The opportunity was a grand one for Madam Becca, and she seized upon it. When Selina came about again, after months spent in confinement, she found, so to say, no place for her. Becca was in her place; mistress, and ruler, and all. Stephen behaved to her like the lout he was; Becca, a formidable woman of towering height, alternately snapped at, and ignored her. Old Radcliffe did not interfere: he seemed not to see that anything was amiss. Poor Selina could only sit up in that apartment that Holt had called the Pine Room, and let her tears fall on her baby-boy, and whisper all her griefs into his unconscious ear.
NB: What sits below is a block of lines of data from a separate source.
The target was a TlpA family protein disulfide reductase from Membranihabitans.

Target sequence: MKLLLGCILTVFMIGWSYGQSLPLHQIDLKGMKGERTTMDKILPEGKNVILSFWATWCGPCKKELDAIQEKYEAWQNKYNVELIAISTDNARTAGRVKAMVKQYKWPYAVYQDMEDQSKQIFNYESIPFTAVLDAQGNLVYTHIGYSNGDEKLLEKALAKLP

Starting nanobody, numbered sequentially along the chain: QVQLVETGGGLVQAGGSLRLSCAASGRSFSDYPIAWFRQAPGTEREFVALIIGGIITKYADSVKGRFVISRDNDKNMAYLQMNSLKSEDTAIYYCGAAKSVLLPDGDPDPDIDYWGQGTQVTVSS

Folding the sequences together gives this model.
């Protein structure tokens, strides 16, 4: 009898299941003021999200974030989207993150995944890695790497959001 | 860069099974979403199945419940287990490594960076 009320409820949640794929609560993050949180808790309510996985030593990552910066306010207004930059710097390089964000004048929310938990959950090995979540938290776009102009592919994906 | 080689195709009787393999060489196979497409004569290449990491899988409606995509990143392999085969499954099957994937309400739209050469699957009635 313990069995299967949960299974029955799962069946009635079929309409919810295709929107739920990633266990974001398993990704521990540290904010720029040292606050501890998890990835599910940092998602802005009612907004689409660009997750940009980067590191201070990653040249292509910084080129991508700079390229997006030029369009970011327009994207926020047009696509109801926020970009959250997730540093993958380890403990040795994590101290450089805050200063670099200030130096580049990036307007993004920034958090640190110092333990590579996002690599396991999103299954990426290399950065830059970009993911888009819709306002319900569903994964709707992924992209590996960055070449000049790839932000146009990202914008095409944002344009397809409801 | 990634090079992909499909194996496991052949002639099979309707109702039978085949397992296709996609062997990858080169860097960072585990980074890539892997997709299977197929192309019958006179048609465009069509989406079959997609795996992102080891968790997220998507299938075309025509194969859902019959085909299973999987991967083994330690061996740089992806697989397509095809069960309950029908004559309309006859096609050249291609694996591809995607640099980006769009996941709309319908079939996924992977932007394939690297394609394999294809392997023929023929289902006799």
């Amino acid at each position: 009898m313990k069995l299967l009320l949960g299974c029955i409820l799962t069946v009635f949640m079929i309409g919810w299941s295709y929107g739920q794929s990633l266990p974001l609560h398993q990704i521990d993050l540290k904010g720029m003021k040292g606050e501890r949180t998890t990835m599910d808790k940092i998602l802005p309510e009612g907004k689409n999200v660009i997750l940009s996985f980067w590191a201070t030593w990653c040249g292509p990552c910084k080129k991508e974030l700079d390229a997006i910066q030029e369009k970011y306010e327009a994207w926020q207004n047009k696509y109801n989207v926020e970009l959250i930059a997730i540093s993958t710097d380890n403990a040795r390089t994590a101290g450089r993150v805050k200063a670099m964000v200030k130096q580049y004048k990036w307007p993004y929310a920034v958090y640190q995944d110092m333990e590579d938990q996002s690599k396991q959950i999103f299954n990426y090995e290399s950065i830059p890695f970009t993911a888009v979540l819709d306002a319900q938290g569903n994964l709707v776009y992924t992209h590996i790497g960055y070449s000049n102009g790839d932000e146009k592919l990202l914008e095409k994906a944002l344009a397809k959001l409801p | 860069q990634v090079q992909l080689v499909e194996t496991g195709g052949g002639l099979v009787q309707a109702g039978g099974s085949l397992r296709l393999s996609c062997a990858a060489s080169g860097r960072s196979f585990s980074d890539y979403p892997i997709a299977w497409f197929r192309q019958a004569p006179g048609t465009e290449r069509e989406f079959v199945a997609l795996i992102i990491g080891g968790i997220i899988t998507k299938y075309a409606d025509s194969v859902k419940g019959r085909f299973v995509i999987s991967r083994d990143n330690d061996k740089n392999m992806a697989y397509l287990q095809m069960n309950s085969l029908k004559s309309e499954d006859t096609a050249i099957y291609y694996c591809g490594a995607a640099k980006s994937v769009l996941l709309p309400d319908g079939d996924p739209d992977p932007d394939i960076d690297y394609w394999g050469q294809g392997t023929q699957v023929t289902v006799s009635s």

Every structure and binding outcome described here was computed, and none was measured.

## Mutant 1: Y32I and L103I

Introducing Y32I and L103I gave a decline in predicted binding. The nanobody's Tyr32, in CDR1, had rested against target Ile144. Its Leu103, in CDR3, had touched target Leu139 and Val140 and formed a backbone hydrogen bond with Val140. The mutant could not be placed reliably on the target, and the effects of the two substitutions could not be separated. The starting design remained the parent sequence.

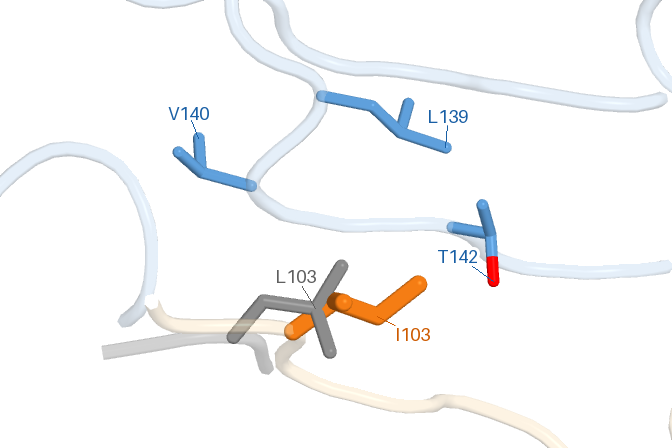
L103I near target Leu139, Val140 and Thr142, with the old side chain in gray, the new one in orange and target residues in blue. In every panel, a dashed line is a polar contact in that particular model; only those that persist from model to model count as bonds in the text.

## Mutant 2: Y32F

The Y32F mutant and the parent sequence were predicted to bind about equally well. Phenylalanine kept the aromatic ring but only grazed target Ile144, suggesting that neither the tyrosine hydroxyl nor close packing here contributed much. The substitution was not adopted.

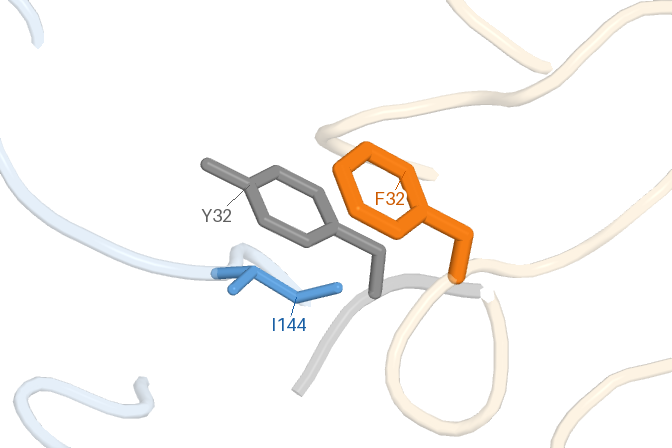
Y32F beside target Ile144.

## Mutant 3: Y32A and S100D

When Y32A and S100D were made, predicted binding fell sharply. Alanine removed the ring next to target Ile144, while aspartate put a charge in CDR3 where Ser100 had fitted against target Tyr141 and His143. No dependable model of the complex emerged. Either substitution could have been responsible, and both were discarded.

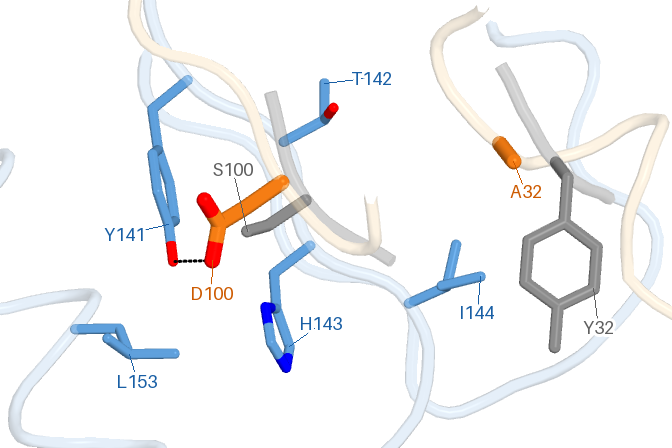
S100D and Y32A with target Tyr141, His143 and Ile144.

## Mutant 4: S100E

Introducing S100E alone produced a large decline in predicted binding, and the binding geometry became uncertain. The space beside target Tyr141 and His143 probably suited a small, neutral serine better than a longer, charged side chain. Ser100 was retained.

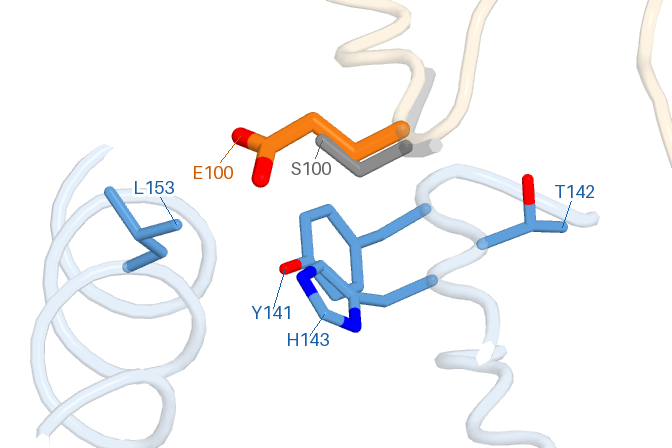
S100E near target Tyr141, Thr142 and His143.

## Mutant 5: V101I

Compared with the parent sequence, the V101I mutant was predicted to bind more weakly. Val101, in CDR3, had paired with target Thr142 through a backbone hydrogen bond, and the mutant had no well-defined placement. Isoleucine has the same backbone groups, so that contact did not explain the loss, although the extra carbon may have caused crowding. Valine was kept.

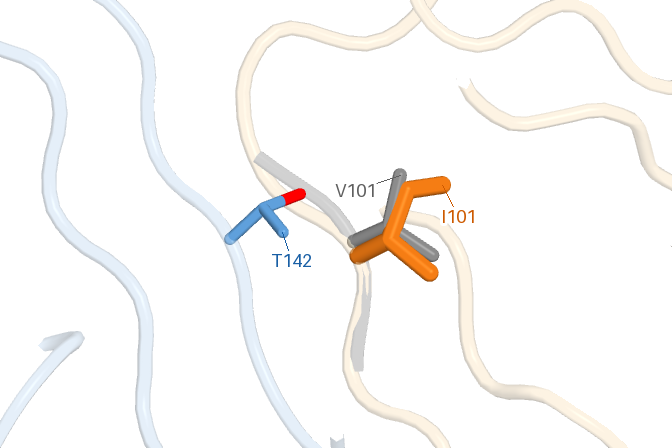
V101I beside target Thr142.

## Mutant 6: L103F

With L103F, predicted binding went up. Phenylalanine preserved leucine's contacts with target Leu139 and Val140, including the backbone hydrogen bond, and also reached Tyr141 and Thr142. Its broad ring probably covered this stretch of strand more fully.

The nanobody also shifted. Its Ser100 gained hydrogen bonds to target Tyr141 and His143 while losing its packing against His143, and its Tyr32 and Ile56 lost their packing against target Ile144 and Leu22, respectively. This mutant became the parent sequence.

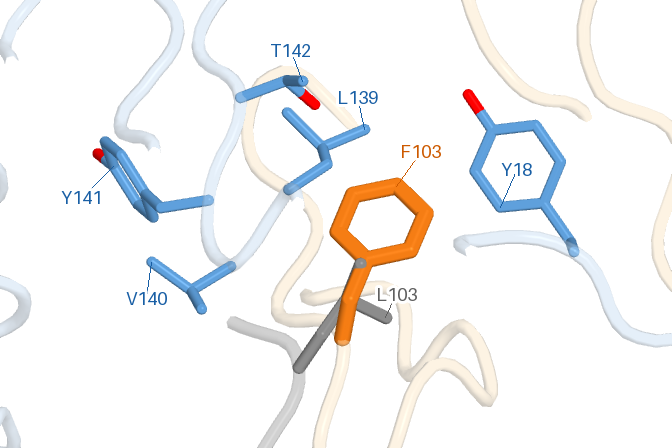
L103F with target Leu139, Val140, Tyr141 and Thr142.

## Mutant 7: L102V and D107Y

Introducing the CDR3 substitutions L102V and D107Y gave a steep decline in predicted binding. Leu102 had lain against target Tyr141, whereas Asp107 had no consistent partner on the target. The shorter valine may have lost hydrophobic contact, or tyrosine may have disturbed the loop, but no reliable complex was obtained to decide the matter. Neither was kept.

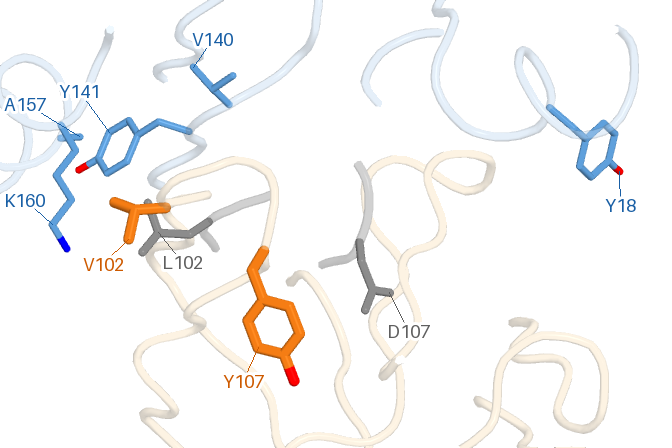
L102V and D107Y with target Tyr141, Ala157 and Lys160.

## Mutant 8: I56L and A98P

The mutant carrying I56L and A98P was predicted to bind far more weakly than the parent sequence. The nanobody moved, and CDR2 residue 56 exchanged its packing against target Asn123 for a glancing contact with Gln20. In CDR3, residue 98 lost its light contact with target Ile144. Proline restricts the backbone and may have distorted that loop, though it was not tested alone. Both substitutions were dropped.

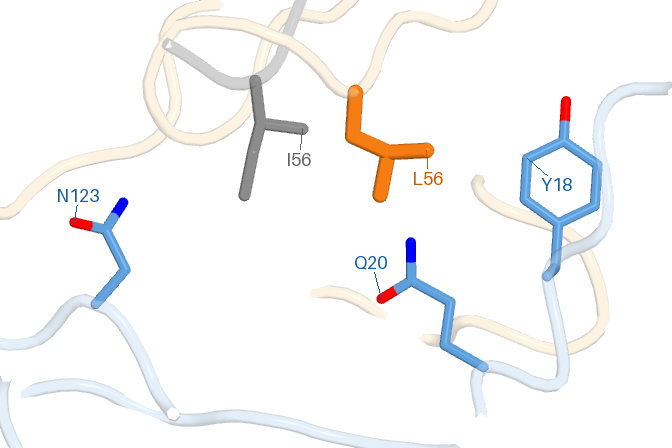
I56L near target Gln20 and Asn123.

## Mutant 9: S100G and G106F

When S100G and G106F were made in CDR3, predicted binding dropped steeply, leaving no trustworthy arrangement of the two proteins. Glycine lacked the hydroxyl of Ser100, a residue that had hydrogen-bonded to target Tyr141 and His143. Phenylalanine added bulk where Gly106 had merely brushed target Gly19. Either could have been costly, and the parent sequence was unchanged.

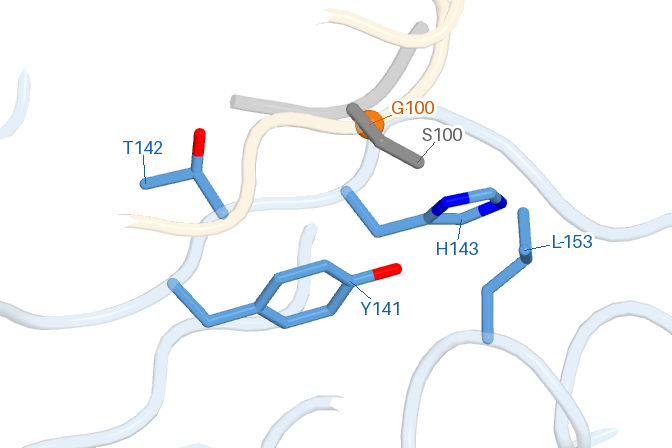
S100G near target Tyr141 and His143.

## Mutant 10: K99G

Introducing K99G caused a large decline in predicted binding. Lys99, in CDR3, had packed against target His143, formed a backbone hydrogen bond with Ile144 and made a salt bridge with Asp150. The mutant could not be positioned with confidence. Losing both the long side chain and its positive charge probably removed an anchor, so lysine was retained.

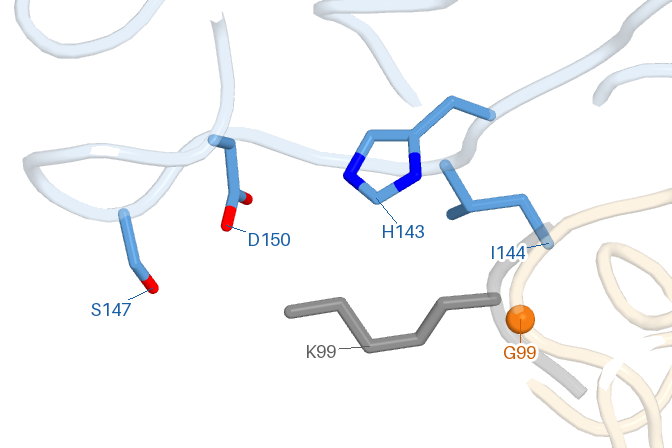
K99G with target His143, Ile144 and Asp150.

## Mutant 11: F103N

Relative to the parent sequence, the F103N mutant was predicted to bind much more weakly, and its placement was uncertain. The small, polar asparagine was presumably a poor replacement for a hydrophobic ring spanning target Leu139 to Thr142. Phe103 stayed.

She was refined and timid and shrinking: but once she spoke to her husband.

“Treat you with contempt?—don’t let you have any will of your own?—thwart you in all ways?” he repeated. “Who says it, Selina?”

“Oh, it is so; you may see that it is, if you only will notice,” she said, looking up at him imploringly through her tears.

“I’ll speak to Stephen. I knew there’d be a fuss if that Becca came here. But you are not as strong to bustle about as she is, Selina: let her take the brunt of the management off you. What does it matter?”

What did it matter?—that was Mr. Radcliffe’s chief opinion on the point: and had it been only a question of management it would not have mattered. He spoke to Stephen, telling him that he and his wife must make things pleasanter for Mrs. Radcliffe, than, as it seemed, they were doing. The consequence was, that Stephen and Becca took a convenient occasion of attacking Selina; calling her a sneak, a tell-tale, and a wolf in sheep’s clothing, and pretty nearly frightening her into another spell of illness.